Work item:
Give back an exact copy of the lines in the records below, from the line that has "V28D fell on" through the line that has "## 6. A19M, F47L, R55V and R73L", and nothing besides.

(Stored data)
━━━━━━━━━━━━━━━━

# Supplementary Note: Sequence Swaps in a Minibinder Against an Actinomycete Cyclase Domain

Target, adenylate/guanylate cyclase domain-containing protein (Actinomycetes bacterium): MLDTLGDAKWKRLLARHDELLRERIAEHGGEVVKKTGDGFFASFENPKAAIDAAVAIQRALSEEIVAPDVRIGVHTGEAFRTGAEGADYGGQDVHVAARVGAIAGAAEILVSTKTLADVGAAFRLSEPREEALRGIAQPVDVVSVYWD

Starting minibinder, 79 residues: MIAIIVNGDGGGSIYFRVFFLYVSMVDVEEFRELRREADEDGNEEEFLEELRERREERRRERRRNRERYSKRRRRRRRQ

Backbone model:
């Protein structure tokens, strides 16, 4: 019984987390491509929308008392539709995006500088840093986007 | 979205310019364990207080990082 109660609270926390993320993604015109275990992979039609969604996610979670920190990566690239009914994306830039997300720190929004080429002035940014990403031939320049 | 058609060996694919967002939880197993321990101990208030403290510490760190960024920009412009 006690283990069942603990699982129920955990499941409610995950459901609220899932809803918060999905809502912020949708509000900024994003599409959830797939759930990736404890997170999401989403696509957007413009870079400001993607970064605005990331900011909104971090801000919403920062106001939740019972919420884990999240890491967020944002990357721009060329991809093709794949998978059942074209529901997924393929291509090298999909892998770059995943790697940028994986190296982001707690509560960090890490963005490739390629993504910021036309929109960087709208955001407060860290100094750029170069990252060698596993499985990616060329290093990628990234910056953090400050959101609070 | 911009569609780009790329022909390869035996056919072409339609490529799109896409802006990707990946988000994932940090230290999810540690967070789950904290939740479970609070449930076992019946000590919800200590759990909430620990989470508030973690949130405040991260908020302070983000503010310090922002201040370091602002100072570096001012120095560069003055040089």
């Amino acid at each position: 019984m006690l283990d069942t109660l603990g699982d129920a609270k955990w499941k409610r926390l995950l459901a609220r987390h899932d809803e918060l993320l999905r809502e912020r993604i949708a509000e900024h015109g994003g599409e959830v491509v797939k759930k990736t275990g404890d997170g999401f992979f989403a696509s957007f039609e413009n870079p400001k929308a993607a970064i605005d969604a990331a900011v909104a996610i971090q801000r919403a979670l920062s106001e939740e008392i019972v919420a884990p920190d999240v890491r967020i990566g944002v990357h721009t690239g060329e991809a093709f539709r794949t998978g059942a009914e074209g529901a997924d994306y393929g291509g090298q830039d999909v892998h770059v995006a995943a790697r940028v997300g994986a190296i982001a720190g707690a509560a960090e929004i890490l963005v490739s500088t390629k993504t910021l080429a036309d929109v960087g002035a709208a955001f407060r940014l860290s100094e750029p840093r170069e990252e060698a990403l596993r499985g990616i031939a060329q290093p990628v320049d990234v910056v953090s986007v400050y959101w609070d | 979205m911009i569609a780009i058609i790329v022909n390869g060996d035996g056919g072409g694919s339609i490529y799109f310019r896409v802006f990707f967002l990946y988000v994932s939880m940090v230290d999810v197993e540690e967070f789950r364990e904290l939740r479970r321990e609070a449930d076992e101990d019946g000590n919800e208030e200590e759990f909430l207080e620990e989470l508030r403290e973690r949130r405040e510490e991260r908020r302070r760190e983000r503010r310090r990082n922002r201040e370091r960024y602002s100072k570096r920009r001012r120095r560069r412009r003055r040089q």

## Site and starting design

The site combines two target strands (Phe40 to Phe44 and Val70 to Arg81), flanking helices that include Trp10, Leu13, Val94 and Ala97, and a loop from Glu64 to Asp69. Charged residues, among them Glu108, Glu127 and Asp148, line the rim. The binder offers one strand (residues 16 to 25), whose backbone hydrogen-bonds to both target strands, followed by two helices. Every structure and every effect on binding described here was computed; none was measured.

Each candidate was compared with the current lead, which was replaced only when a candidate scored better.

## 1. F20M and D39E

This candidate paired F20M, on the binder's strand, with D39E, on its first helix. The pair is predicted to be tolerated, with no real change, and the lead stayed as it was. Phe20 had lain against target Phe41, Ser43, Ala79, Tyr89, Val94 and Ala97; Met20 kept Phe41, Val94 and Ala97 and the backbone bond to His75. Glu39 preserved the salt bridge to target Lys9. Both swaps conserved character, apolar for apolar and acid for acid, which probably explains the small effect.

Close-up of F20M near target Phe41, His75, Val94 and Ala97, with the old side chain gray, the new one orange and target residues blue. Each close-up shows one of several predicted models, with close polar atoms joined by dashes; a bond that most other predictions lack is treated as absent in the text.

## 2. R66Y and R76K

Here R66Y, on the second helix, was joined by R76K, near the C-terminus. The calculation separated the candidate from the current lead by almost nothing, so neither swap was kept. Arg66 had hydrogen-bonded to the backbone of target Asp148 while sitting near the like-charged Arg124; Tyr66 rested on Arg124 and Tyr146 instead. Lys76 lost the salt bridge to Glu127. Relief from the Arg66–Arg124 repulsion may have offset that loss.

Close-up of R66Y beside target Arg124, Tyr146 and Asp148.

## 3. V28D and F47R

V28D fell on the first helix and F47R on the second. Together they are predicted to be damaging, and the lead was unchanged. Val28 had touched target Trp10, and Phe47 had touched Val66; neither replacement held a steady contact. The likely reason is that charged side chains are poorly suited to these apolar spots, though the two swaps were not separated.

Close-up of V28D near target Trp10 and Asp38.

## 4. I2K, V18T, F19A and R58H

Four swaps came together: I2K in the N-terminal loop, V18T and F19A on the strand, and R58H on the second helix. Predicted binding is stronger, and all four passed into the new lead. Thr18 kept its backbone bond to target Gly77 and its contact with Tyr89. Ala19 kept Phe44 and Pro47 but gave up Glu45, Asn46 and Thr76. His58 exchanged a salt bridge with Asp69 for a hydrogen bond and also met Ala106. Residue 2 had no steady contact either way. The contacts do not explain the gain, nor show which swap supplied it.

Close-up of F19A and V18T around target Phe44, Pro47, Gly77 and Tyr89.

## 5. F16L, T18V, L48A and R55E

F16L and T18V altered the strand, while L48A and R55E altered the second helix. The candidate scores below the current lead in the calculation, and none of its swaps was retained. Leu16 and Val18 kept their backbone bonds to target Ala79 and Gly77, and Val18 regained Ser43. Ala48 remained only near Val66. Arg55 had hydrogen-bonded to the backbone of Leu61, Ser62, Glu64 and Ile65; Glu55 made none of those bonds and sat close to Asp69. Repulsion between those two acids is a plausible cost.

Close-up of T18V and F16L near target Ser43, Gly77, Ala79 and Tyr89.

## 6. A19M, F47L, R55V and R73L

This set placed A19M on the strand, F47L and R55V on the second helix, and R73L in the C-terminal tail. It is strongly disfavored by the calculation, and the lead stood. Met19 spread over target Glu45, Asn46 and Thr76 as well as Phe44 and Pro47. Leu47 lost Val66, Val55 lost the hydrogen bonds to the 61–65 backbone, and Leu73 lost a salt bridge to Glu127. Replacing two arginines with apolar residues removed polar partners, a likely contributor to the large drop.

━━━━━━━━━━━━━━━━

Answer space:
V28D fell on the first helix and F47R on the second. Together they are predicted to be damaging, and the lead was unchanged. Val28 had touched target Trp10, and Phe47 had touched Val66; neither replacement held a steady contact. The likely reason is that charged side chains are poorly suited to these apolar spots, though the two swaps were not separated.

Close-up of V28D near target Trp10 and Asp38.

## 4. I2K, V18T, F19A and R58H

Four swaps came together: I2K in the N-terminal loop, V18T and F19A on the strand, and R58H on the second helix. Predicted binding is stronger, and all four passed into the new lead. Thr18 kept its backbone bond to target Gly77 and its contact with Tyr89. Ala19 kept Phe44 and Pro47 but gave up Glu45, Asn46 and Thr76. His58 exchanged a salt bridge with Asp69 for a hydrogen bond and also met Ala106. Residue 2 had no steady contact either way. The contacts do not explain the gain, nor show which swap supplied it.

Close-up of F19A and V18T around target Phe44, Pro47, Gly77 and Tyr89.

## 5. F16L, T18V, L48A and R55E

F16L and T18V altered the strand, while L48A and R55E altered the second helix. The candidate scores below the current lead in the calculation, and none of its swaps was retained. Leu16 and Val18 kept their backbone bonds to target Ala79 and Gly77, and Val18 regained Ser43. Ala48 remained only near Val66. Arg55 had hydrogen-bonded to the backbone of Leu61, Ser62, Glu64 and Ile65; Glu55 made none of those bonds and sat close to Asp69. Repulsion between those two acids is a plausible cost.

Close-up of T18V and F16L near target Ser43, Gly77, Ala79 and Tyr89.

## 6. A19M, F47L, R55V and R73L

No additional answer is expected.